BRIANN P.O.V
The prison gates groaned open and for a moment,I couldn't move.The air outside felt different.Too bright,too free and too cruel.My legs were heavy,my chest tightened,as though the world beyond those bars no longer belonged to me.
But then…I saw him.
My father.
He sat in a wheelchair at the far end of the entrance,his frame was thinner than I remembered,his skin was as pale as paper.His eyes which was once fierce and full of life were now weary,trembling with emotions he could no longer hide.For a heartbeat,I thought my eyes were deceiving me.But no…it was him.My dad.
The moment my mind caught up,my heart shattered.I ran faster than my thoughts,faster than my tears.

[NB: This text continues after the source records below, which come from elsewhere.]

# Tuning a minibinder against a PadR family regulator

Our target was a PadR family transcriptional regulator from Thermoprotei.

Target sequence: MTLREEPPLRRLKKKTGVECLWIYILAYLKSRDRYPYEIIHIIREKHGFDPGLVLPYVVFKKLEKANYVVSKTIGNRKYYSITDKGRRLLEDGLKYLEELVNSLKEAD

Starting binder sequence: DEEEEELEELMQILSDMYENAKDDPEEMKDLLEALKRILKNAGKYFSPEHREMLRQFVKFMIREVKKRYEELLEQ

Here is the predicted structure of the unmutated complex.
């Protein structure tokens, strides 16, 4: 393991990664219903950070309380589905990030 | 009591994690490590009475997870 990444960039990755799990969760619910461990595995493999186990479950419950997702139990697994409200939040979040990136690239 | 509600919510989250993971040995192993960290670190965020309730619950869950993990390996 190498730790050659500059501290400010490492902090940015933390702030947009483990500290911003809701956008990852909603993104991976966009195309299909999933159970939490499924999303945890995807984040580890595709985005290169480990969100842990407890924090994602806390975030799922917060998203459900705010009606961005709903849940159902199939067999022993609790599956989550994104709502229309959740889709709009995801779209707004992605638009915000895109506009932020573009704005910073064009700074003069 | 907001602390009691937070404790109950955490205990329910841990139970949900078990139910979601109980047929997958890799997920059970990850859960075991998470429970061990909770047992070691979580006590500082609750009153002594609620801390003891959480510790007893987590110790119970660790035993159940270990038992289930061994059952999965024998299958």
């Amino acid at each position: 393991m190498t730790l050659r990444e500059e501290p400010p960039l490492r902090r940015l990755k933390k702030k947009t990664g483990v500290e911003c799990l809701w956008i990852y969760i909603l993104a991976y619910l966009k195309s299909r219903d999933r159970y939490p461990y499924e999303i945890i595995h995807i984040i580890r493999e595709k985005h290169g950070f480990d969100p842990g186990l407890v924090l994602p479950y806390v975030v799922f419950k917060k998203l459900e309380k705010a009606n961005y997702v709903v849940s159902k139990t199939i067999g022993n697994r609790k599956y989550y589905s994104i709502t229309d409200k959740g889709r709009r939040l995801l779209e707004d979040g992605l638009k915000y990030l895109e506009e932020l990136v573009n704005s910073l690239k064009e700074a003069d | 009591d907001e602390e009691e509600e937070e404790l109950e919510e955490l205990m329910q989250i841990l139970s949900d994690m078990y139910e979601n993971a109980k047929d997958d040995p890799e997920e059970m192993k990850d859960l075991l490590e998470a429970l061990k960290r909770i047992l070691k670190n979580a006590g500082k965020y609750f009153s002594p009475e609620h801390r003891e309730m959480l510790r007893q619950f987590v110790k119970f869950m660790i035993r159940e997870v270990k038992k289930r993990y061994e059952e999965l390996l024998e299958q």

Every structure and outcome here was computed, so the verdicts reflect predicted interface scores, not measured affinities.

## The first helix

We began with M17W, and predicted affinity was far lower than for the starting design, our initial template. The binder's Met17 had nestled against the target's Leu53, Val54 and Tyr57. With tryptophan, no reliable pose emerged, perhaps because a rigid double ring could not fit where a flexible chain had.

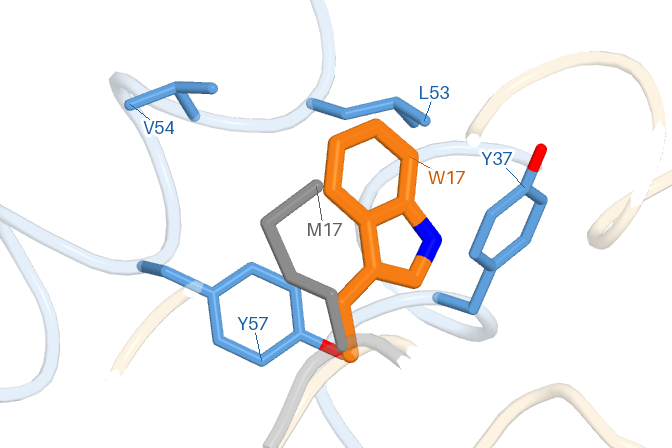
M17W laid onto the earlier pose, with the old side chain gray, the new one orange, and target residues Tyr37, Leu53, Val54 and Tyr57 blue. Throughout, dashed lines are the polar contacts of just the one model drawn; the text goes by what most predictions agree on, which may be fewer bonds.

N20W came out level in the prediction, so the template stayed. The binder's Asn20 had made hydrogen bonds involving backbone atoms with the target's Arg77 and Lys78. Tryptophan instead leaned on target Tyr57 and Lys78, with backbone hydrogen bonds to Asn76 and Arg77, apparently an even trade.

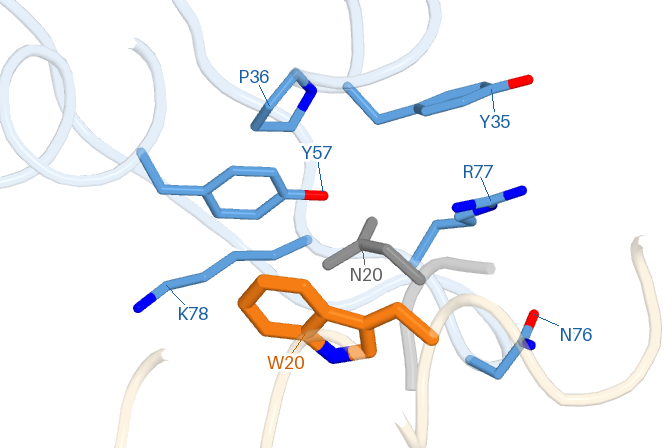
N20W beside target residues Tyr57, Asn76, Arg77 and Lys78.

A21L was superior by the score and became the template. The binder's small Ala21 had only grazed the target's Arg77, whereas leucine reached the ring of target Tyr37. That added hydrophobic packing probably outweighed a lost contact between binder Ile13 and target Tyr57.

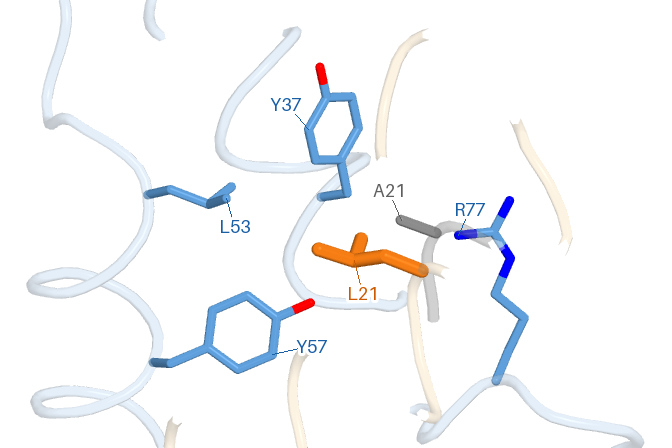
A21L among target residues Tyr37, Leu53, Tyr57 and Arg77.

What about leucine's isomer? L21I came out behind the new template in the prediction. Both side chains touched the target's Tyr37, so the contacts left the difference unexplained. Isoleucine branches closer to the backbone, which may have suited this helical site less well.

"Dad!" The word tore out of me,a cry that echoed through the prison courtyard.
When I reached him,I fell to my knees before the wheelchair,wrapping my arms around him,sobbing into his chest like the little girl I once was.His familiar scent,faint,mixed with medication and old cologne broke me even more.
"Where have you been?!" I screamed,my voice trembled with grief and anger. "You abandoned me to face the world's threats alone! You left me, Dad!"
He said nothing at first,just held me,his hands were weak but warm,trembling against my back.Then I heard his voice cracked and became heavy as if every word cost him a breath.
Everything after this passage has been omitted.